EXERCISE REQUIREMENTS: Scan the entries below and count the lines holding the string "happens". Supply only the number.

Dataset entries:
----
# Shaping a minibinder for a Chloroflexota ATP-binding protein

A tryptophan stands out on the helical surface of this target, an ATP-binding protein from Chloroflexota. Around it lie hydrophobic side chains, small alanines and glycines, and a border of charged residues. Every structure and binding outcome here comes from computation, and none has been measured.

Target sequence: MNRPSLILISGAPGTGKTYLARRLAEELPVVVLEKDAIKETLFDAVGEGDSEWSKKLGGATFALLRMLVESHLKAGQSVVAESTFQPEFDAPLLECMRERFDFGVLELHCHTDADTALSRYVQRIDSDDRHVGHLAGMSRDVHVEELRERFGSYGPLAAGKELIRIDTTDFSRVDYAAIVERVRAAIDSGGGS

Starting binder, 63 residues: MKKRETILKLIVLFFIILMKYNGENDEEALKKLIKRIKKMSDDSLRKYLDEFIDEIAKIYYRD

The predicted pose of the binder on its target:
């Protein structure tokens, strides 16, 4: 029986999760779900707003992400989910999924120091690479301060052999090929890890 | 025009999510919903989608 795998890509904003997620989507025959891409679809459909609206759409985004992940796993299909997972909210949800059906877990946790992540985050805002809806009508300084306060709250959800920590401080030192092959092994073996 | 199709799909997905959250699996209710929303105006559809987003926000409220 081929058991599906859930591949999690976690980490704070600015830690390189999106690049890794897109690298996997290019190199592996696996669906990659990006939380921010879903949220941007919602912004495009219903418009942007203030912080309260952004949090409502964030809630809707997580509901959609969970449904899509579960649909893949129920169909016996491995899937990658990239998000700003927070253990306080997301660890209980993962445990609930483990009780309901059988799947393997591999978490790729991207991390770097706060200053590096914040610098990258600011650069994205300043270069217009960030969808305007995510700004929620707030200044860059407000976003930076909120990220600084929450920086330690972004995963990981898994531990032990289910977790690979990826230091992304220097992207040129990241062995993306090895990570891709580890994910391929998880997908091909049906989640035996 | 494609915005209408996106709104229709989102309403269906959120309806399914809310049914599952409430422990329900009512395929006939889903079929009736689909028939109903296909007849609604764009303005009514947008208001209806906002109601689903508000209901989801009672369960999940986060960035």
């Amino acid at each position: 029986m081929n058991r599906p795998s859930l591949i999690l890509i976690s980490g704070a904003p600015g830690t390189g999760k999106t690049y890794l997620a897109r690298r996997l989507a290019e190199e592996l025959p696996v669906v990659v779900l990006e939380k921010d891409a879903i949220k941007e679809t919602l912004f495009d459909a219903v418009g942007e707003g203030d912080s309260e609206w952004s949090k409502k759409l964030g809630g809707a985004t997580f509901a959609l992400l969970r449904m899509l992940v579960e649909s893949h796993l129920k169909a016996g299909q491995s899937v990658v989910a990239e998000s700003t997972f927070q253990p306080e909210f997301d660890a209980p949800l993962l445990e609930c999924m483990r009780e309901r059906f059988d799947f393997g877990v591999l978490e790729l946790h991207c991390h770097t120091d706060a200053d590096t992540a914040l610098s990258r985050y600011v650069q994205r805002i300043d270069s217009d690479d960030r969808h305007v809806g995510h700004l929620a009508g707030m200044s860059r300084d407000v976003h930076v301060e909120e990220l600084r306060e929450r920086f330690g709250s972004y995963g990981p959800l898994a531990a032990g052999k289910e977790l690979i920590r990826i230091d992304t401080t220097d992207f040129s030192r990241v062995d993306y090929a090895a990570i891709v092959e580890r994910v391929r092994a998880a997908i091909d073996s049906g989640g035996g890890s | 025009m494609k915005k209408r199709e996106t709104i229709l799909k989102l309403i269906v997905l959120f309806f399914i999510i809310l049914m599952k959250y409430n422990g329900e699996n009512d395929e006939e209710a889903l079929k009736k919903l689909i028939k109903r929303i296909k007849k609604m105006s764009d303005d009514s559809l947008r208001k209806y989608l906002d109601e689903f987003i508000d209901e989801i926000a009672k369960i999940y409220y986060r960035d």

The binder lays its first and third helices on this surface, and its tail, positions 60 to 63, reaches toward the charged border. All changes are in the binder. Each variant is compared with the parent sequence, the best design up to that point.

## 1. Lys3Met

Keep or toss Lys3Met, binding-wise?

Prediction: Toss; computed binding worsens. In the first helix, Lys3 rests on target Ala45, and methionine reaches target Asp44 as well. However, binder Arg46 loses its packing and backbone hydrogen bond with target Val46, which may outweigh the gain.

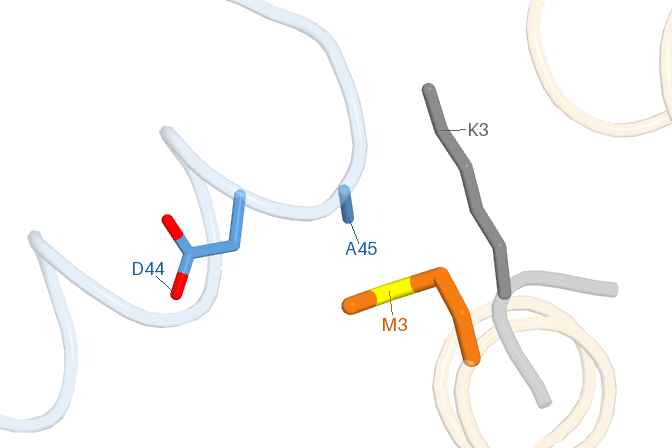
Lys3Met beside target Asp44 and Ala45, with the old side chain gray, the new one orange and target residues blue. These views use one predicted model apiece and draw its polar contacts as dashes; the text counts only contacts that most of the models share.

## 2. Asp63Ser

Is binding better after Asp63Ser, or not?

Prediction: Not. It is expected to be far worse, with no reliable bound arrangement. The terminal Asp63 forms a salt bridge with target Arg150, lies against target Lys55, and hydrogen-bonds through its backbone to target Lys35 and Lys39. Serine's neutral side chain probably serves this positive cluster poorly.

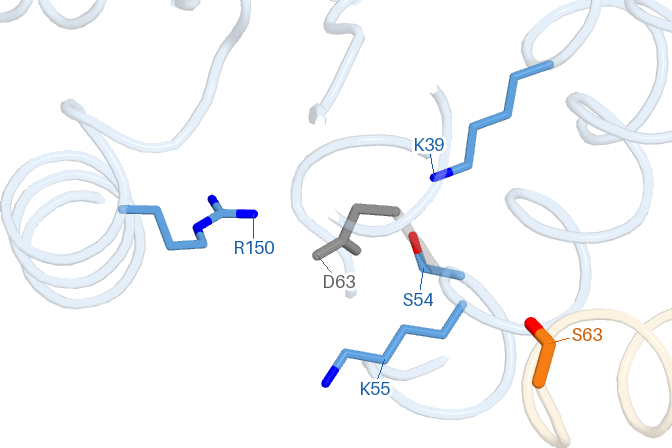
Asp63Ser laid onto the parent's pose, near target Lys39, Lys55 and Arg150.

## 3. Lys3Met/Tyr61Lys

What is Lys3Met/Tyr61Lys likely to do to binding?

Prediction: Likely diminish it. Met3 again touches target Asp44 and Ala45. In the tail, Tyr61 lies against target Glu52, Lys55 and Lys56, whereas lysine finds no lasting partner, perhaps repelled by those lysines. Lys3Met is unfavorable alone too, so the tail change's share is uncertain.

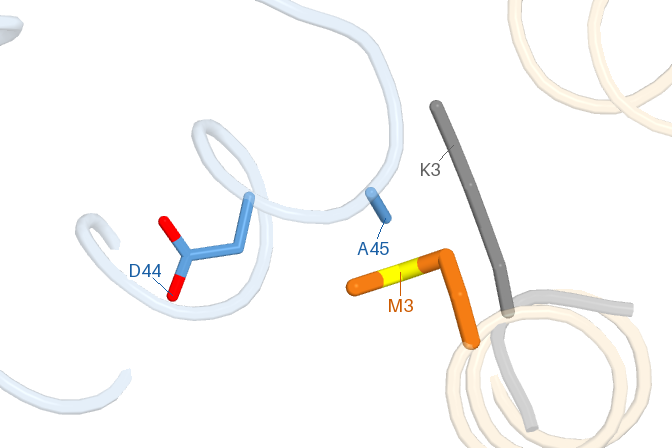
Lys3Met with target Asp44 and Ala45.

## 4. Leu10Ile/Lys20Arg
----
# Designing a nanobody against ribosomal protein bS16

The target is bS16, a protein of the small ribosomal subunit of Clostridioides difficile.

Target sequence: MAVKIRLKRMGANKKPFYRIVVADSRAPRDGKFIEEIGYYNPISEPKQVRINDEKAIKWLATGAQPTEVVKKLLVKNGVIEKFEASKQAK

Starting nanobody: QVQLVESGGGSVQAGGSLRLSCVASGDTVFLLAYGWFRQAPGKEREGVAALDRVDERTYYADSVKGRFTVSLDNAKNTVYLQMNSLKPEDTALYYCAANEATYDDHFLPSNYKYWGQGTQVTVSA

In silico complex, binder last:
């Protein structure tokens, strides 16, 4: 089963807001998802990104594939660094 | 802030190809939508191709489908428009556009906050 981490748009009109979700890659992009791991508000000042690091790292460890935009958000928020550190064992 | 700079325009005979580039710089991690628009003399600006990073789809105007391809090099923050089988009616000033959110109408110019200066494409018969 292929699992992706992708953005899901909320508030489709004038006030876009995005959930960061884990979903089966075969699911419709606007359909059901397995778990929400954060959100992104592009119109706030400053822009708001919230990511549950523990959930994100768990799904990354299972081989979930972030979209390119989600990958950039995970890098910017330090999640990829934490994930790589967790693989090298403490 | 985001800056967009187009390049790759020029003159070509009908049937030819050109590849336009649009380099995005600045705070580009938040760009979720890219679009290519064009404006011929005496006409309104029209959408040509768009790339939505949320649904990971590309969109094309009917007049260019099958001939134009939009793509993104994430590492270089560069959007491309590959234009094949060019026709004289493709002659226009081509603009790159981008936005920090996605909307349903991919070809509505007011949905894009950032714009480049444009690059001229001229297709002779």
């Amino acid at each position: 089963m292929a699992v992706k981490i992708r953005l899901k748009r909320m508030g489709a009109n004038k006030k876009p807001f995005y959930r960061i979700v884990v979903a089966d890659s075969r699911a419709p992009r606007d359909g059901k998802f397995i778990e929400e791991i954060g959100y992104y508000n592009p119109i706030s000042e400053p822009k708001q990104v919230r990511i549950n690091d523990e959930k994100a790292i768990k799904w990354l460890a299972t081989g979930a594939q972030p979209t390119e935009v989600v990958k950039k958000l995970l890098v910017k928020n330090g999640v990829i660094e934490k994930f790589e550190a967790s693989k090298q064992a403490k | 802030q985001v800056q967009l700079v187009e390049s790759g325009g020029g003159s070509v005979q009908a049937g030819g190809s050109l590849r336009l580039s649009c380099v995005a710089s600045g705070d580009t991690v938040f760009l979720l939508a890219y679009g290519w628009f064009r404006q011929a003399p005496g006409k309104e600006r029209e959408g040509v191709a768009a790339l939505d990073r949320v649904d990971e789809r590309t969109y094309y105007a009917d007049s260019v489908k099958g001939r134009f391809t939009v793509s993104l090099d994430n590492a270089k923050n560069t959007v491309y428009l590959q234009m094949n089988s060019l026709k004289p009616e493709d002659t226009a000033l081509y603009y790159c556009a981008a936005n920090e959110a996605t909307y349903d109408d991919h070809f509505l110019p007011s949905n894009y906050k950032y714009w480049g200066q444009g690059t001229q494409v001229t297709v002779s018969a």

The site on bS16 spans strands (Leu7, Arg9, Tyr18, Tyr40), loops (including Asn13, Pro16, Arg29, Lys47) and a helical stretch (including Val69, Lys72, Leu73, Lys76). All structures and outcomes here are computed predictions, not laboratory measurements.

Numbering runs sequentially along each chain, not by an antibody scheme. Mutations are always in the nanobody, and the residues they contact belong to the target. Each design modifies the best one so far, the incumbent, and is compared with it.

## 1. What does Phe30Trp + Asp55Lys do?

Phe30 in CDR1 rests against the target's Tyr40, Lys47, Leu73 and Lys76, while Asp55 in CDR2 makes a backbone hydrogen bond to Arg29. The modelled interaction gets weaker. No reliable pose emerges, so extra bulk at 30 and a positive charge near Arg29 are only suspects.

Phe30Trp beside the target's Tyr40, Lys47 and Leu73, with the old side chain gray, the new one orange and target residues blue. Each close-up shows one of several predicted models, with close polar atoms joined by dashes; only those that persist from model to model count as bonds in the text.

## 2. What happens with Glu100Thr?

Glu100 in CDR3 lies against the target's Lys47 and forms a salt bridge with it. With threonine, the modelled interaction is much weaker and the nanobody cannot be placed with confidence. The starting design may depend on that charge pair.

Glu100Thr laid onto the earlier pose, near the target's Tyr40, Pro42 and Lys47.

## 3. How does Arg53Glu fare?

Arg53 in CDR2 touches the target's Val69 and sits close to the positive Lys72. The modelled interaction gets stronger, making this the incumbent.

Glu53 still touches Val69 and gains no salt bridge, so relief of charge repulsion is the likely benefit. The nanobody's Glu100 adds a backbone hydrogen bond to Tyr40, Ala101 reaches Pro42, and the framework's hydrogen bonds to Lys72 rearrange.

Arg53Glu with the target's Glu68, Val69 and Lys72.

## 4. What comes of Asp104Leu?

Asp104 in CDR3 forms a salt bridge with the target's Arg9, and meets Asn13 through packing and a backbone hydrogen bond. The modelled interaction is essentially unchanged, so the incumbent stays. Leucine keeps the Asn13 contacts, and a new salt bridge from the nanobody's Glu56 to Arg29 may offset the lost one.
----
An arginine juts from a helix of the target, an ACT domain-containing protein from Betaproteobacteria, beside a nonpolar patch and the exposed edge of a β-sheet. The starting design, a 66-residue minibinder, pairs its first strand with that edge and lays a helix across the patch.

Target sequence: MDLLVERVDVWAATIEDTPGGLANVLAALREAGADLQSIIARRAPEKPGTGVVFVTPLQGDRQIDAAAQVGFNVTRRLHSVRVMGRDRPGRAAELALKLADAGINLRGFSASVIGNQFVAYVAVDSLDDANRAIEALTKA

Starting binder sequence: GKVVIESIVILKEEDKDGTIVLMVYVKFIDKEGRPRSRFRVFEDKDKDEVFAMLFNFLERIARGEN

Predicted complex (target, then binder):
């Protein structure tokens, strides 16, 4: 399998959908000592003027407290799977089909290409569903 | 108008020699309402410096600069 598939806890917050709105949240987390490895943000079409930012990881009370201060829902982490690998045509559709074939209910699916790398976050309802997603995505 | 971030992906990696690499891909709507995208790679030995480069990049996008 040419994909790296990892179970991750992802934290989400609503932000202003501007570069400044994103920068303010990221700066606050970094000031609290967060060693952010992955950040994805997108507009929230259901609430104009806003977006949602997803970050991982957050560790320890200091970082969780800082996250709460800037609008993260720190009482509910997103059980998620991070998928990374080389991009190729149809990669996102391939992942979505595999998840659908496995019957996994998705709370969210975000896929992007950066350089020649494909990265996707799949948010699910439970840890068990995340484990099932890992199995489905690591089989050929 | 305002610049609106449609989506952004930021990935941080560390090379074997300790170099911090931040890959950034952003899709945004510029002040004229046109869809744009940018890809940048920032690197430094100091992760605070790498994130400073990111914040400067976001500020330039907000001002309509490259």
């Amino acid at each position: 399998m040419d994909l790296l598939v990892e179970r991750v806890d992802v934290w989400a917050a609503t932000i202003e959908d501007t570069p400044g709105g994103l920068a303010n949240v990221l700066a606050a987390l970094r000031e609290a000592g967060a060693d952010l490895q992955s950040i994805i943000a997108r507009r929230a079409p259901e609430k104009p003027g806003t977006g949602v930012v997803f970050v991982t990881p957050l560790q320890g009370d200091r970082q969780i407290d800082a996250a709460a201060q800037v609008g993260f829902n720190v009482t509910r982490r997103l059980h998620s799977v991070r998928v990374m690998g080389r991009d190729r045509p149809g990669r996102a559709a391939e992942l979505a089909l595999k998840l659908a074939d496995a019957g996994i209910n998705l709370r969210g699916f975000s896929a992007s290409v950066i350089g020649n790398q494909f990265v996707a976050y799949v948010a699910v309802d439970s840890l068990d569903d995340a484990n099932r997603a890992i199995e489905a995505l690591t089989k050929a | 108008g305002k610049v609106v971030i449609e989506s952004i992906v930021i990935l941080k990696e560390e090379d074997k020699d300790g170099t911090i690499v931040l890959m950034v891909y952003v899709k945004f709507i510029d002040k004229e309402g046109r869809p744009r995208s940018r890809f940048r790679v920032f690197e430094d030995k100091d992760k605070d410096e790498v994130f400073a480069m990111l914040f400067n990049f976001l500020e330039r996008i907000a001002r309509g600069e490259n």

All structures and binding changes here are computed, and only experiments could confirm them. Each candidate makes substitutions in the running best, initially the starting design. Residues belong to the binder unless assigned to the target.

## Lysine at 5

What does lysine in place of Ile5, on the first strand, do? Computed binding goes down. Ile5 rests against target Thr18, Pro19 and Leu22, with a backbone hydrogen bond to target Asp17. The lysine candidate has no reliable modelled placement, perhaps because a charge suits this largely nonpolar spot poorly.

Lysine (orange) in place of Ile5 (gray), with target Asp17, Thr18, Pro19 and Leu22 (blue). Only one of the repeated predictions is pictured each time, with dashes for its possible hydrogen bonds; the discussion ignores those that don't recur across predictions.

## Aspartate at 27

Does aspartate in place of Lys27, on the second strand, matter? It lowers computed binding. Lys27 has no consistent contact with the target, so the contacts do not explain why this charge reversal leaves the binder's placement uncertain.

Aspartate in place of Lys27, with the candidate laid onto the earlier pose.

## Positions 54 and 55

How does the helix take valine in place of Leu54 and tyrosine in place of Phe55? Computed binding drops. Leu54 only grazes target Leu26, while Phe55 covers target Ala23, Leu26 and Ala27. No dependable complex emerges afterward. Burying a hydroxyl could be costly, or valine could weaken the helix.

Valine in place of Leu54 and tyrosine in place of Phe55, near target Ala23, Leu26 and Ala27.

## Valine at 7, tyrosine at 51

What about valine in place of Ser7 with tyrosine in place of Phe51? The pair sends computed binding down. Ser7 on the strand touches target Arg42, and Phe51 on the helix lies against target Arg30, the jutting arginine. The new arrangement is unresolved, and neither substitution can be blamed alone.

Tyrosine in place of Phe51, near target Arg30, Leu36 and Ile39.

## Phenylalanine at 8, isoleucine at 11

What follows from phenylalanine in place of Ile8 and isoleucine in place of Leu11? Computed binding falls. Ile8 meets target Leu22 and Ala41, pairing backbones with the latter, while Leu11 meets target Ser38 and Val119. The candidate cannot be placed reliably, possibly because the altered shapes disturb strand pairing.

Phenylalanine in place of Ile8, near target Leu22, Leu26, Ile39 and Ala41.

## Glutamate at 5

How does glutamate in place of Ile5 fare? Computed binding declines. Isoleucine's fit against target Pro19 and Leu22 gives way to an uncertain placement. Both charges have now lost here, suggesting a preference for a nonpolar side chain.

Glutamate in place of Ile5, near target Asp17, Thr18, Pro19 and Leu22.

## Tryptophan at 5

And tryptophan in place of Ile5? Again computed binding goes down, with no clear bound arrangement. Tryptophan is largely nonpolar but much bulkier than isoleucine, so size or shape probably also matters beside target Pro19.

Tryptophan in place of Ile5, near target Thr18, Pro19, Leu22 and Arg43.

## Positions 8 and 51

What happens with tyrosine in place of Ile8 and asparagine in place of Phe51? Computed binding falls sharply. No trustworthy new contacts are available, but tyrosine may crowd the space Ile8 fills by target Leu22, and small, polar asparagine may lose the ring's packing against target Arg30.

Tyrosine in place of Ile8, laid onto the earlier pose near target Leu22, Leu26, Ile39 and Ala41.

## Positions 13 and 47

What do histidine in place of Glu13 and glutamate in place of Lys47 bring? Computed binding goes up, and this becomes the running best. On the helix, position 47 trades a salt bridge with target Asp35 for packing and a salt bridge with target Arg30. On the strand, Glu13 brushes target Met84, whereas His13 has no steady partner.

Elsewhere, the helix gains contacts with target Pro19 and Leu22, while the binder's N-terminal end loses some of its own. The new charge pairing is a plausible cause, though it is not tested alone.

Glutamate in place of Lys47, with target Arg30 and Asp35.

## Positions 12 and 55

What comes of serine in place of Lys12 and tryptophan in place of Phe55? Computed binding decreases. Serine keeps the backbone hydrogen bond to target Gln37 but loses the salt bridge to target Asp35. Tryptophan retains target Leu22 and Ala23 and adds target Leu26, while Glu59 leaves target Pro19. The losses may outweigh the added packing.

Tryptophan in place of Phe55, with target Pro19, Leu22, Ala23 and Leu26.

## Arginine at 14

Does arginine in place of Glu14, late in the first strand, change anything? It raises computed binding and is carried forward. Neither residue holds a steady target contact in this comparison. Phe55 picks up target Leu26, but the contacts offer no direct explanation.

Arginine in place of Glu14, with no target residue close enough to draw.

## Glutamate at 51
----
RESPONSE TO THE TASK: 2